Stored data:

- - - - -

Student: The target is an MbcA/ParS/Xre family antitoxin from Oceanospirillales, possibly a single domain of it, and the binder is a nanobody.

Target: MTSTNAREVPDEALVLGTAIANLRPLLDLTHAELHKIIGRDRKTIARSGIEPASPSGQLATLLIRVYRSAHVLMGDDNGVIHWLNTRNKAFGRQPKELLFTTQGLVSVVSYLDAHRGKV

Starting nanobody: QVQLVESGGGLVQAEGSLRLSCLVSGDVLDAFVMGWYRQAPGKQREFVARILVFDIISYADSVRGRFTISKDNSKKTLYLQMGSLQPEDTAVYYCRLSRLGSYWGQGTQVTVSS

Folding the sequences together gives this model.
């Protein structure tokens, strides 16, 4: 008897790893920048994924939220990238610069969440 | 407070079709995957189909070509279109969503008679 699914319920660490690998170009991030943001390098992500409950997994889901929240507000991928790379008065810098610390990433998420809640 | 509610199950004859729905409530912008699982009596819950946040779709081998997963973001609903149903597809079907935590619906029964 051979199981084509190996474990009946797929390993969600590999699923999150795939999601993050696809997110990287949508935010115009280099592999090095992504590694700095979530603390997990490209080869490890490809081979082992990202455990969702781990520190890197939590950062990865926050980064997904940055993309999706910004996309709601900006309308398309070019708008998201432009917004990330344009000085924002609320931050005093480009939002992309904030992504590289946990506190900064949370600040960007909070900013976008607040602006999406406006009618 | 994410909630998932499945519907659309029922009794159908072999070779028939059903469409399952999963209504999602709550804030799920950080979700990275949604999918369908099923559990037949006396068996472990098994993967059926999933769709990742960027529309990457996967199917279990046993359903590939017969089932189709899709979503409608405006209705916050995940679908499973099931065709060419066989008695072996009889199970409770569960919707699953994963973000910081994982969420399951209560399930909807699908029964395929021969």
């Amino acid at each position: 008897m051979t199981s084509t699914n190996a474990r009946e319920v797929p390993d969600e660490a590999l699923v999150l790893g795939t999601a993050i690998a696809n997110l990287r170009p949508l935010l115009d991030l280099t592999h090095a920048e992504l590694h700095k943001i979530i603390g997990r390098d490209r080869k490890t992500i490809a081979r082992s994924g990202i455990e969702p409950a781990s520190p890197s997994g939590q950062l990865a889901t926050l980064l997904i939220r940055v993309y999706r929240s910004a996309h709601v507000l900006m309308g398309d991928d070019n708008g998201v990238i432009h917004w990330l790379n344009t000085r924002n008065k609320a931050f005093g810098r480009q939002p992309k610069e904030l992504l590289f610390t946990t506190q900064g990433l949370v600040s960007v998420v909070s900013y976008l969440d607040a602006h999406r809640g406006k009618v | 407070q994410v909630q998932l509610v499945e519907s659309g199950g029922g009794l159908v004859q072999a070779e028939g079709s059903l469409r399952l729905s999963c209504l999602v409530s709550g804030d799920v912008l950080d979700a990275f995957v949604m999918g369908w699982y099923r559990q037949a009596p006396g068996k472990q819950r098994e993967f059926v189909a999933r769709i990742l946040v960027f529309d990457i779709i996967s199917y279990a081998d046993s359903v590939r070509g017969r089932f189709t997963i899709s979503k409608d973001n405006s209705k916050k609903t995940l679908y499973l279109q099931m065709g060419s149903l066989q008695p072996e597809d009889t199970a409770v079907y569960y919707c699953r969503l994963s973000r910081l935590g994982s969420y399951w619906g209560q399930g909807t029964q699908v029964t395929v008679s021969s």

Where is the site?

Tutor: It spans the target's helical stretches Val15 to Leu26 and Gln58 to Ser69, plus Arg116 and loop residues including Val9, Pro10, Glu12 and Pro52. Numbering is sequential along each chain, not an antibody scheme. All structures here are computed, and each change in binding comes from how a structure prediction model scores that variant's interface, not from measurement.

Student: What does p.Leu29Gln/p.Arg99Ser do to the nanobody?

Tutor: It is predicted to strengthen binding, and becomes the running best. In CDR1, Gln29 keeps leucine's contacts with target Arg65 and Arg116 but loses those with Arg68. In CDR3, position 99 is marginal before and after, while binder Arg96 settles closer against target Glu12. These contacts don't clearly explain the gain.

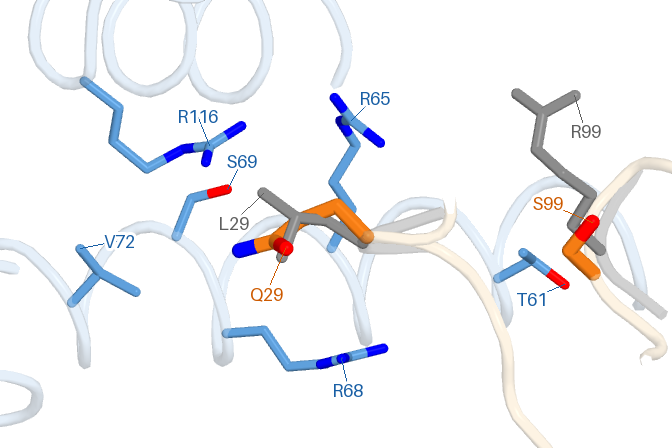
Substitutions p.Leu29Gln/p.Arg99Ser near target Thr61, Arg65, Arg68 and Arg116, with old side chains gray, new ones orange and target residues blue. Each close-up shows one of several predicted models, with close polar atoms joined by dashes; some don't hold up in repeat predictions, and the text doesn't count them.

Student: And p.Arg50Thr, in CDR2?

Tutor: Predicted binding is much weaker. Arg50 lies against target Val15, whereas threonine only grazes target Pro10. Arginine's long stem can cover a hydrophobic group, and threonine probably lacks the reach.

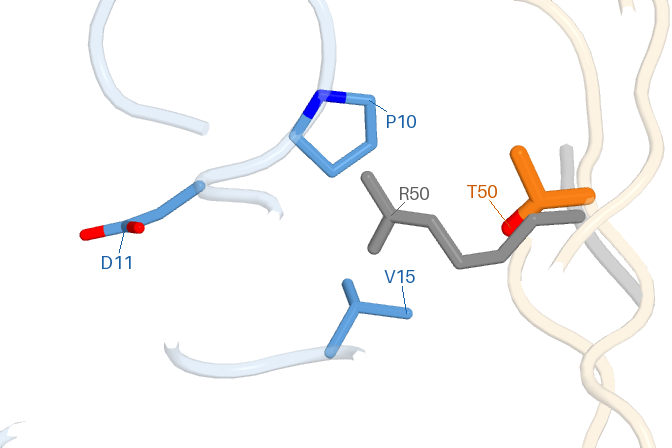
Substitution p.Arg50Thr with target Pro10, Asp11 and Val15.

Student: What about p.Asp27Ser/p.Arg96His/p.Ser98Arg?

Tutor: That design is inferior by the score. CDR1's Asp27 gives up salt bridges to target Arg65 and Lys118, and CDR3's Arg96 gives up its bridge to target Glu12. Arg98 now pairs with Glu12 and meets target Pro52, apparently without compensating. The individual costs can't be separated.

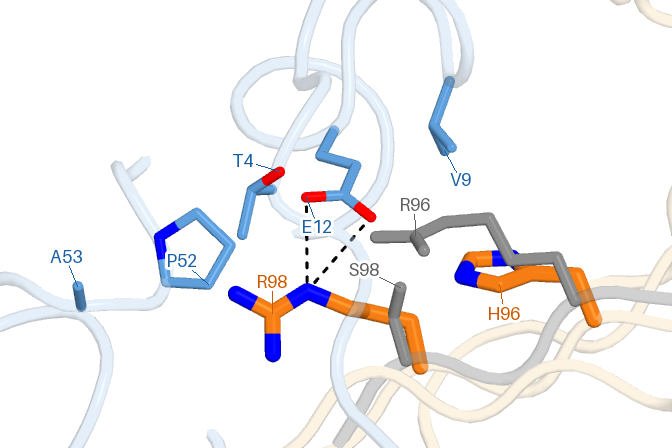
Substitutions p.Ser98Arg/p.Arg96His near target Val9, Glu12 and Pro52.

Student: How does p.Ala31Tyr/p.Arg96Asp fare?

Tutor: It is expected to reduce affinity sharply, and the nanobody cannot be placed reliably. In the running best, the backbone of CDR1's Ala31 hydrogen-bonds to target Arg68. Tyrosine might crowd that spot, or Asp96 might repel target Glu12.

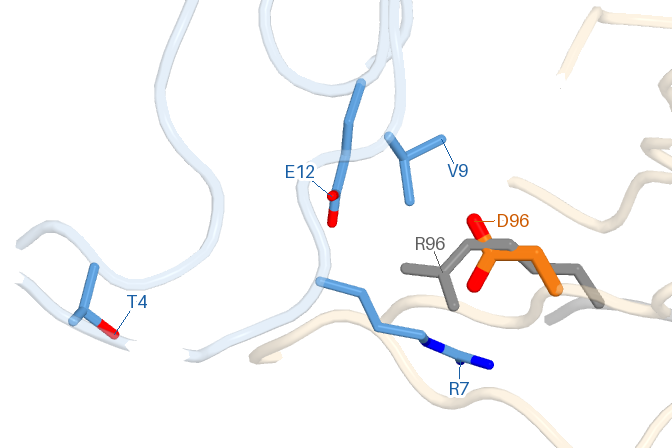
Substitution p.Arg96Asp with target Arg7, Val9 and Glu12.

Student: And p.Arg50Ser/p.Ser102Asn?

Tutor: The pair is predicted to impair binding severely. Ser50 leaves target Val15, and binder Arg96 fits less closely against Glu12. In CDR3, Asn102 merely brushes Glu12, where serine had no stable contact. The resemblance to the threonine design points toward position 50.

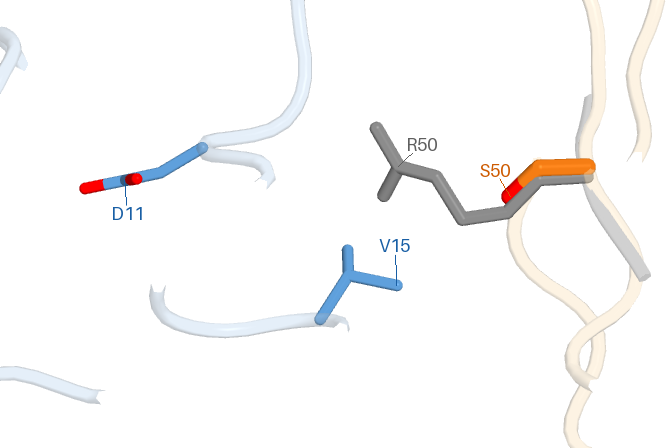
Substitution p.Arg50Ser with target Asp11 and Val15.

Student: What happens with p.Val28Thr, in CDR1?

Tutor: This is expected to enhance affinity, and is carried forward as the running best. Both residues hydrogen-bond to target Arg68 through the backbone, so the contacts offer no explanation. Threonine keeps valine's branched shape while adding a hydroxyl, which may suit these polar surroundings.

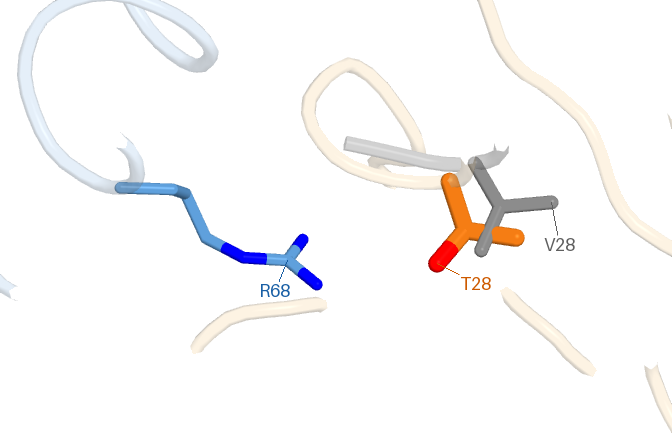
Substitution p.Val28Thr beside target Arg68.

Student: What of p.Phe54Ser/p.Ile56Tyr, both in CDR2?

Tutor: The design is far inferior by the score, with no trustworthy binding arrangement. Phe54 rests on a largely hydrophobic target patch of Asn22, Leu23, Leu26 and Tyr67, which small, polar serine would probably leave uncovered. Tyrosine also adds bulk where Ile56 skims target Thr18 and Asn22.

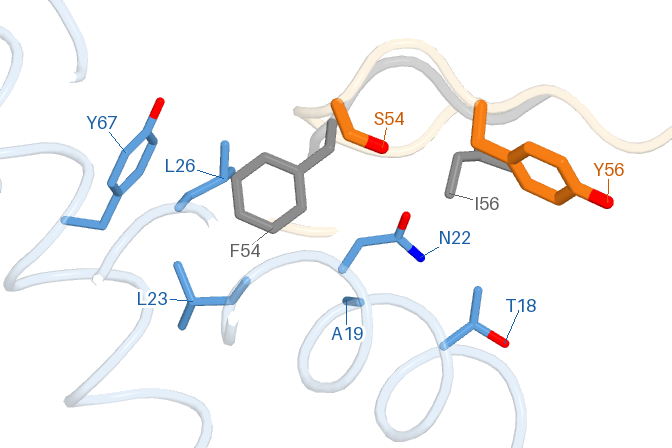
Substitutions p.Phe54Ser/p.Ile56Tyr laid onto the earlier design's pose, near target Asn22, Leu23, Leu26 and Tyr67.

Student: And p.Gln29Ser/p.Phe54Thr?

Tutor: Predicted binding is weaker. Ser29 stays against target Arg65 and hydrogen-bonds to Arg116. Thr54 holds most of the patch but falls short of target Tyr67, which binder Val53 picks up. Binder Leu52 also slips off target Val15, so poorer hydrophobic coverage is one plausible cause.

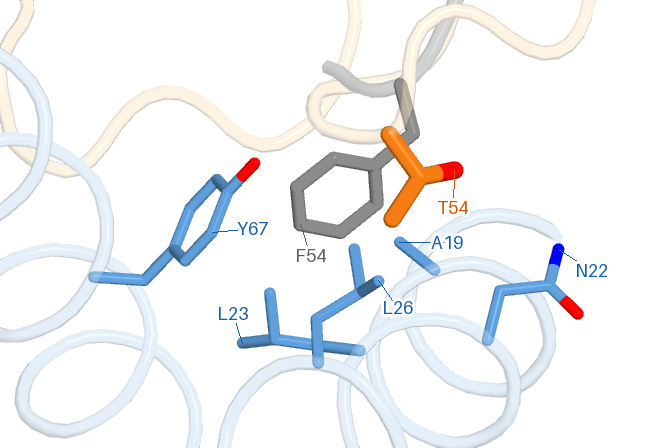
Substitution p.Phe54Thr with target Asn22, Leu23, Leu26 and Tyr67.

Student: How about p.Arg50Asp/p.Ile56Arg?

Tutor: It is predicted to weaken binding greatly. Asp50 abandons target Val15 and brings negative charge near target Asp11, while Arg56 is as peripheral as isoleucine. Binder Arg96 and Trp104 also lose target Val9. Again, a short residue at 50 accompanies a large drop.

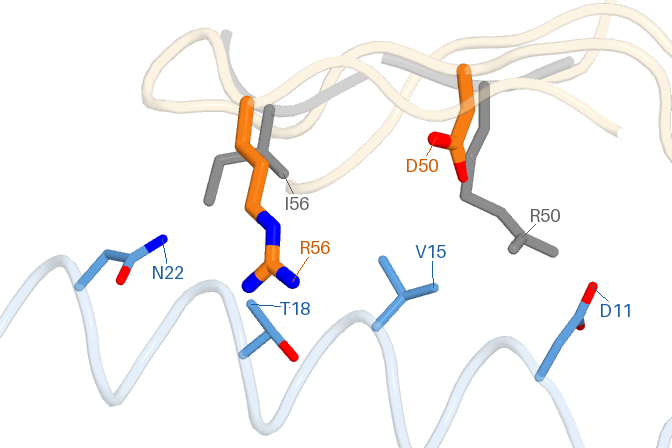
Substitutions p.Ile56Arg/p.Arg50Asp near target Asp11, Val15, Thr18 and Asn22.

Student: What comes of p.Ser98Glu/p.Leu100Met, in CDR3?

- - - - -

**Exercise directions**
Would you filter the records and copy out each line containing "weaker"?

**Task response**
Tutor: Predicted binding is much weaker. Arg50 lies against target Val15, whereas threonine only grazes target Pro10. Arginine's long stem can cover a hydrophobic group, and threonine probably lacks the reach.
Tutor: Predicted binding is weaker. Ser29 stays against target Arg65 and hydrogen-bonds to Arg116. Thr54 holds most of the patch but falls short of target Tyr67, which binder Val53 picks up. Binder Leu52 also slips off target Val15, so poorer hydrophobic coverage is one plausible cause.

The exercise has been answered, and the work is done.